Now, two months after being freed by an appeals court, Malaysia's most famous dissident is preparing for another turn on the international stage, this time as a broker of sorts between US neoconservatives and the Muslim world. He has accepted a fellowship next year at Oxford University and plans to spend much of his time rekindling old relationships. His admirers - among them former Vice President Al Gore and current Deputy Secretary of Defense Paul Wolfowitz - cross party lines.
But after his long confinement, Anwar admits he's still playing catch-up on the seismic shifts in US policy and diplomacy in recent years.
"The political landscape has changed. I have listened a lot in the last few months to friends here and in the West, and to Muslim activists, and it's unfortunate it has developed to this stage in terms of enmity and rancor between Islam and the United States, in particular," he says. "But what is the option? We have to continue to engage, including with the Bush administration."
Behind his lofty goals of diplomatic engagement lies Anwar's buried dream of leading his country.

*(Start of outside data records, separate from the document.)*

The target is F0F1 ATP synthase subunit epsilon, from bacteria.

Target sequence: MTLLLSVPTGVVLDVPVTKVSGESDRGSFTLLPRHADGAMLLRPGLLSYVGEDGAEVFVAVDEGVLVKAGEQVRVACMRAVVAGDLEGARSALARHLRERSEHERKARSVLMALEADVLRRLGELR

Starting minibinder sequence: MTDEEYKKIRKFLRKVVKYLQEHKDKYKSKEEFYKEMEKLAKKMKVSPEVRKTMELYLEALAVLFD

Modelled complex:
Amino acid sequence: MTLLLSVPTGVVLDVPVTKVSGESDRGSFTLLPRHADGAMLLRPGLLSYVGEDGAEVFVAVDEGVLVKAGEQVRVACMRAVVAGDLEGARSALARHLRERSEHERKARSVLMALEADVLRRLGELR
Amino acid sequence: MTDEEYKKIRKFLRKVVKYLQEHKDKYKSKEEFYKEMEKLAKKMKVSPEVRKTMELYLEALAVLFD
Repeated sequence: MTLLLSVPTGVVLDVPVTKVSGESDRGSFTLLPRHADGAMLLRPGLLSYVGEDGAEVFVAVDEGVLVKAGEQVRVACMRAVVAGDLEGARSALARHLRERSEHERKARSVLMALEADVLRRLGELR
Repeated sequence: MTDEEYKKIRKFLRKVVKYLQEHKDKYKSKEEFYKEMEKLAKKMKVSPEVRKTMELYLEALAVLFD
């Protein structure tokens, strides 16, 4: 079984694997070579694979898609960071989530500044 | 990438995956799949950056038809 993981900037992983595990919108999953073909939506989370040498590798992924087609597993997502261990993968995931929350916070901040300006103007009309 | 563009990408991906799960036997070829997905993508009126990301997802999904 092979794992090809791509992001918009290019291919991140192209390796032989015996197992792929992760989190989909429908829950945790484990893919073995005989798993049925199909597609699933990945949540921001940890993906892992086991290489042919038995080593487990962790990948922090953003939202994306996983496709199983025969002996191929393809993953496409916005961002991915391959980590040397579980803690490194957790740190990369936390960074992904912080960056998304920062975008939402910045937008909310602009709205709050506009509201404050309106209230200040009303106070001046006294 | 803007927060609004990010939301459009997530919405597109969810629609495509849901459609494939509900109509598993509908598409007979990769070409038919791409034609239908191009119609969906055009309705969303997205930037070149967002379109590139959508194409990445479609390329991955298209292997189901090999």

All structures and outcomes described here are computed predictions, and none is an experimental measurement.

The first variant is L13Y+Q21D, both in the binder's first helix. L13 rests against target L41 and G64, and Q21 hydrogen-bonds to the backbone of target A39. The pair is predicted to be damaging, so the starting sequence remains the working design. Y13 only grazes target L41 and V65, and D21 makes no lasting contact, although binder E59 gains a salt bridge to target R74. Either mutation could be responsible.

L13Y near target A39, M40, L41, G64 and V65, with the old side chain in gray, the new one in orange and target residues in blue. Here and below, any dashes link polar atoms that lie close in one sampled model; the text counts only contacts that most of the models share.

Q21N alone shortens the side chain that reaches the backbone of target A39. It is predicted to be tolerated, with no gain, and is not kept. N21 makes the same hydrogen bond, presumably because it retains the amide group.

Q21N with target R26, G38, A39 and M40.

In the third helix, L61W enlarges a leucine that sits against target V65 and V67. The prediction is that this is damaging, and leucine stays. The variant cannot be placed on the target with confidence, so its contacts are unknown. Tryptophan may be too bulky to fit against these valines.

Until his sacking and jailing in 1998 on sodomy and graft charges, he was the natural successor to Mahathir Mohamad, the former prime minister who stepped down last year after 22 years in power.
A former Muslim youth leader whose charisma and sharp wits guided him to the top ranks of political office, Anwar appeared equally at home with Saudi princes, rural preachers, and American bankers. But his disloyalty to Mahathir during an economic crisis eventually landed him in jail - a move widely seen as Mahathir's revenge on his deputy.
Although his sodomy conviction was overturned in September, Anwar is barred from running for public office until 2008 because of a related corruption conviction, a move seen in Malaysia as a political compromise.
For now, Anwar says he wants to work with the fragmented opposition parties that performed poorly in elections in March, and push reform.
"I'm still free to express my view, to meet political leaders. I'm still active in meeting the people and articulating the reform agenda, issues of corruption, democracy, and civil society that this country needs," he says.
Some observers, including those sympathetic to Anwar's cause, point out that Malaysia has changed since 1998 in ways that arguably take the sting out of Anwar's calls for reform.
Most crucially, Mahathir has gone, replaced by Abdullah Badawi, who won a huge electoral mandate with a mix of Islamic piety and antigraft promises. Since then, he has begun to whittle away at persistent cronyism, both in government and the United Malay National Organization, which has ruled in coalition since independence in 1957.
Analysts say Abdullah's humble approach appeals to ethnic Malay voters who deserted UMNO in 1999, partly because of the bad taste left by Anwar's downfall. Having won back these voters, they say, Abdullah may have little to fear from the man who once coveted his job.
"Anwar is a celebrity. Malays generally are sympathetic to Anwar, but to what extent that can be converted into real political support, I'm doubtful," says Abdul Razak Baginda, director of the Malaysian Strategic Resource Center, a private UMNO-backed think tank.
Given such obstacles, and the ban on holding office, supporters say the timing is ripe for Anwar to rebuild his international profile. Among the first to telephone him on his release was Mr. Wolfowitz, whom Anwar calls a close friend. After back surgery in Germany for an injury he blames on a beating in police custody in 1998, Anwar traveled last month to Saudi Arabia, which paid for a private jet for him.
Anwar says this range of contacts gives him the latitude to chide both the US for riding roughshod over Muslim sensitivities and leaders of Muslim countries for holding the US to standards they may not meet themselves. Choosing his words carefully, he argues that the US is right to advocate reform in Muslim countries run by unelected dictators, though it can't be imposed by force, as in Iraq.
"I think the [US] has a point here, in trying to drive and influence and do whatever we can to ensure that the people regain their freedom, not according to the dictates of America, but their own homegrown democracy," he says.
Anwar says he plans to use his time at Oxford to explore ways of promoting reforms in the Islamic world and more nuanced US policies in that direction. "I think I will be more successful by supporting existing initiatives by some credible groups. I think that would be more useful than starting an initiative on my own," he says.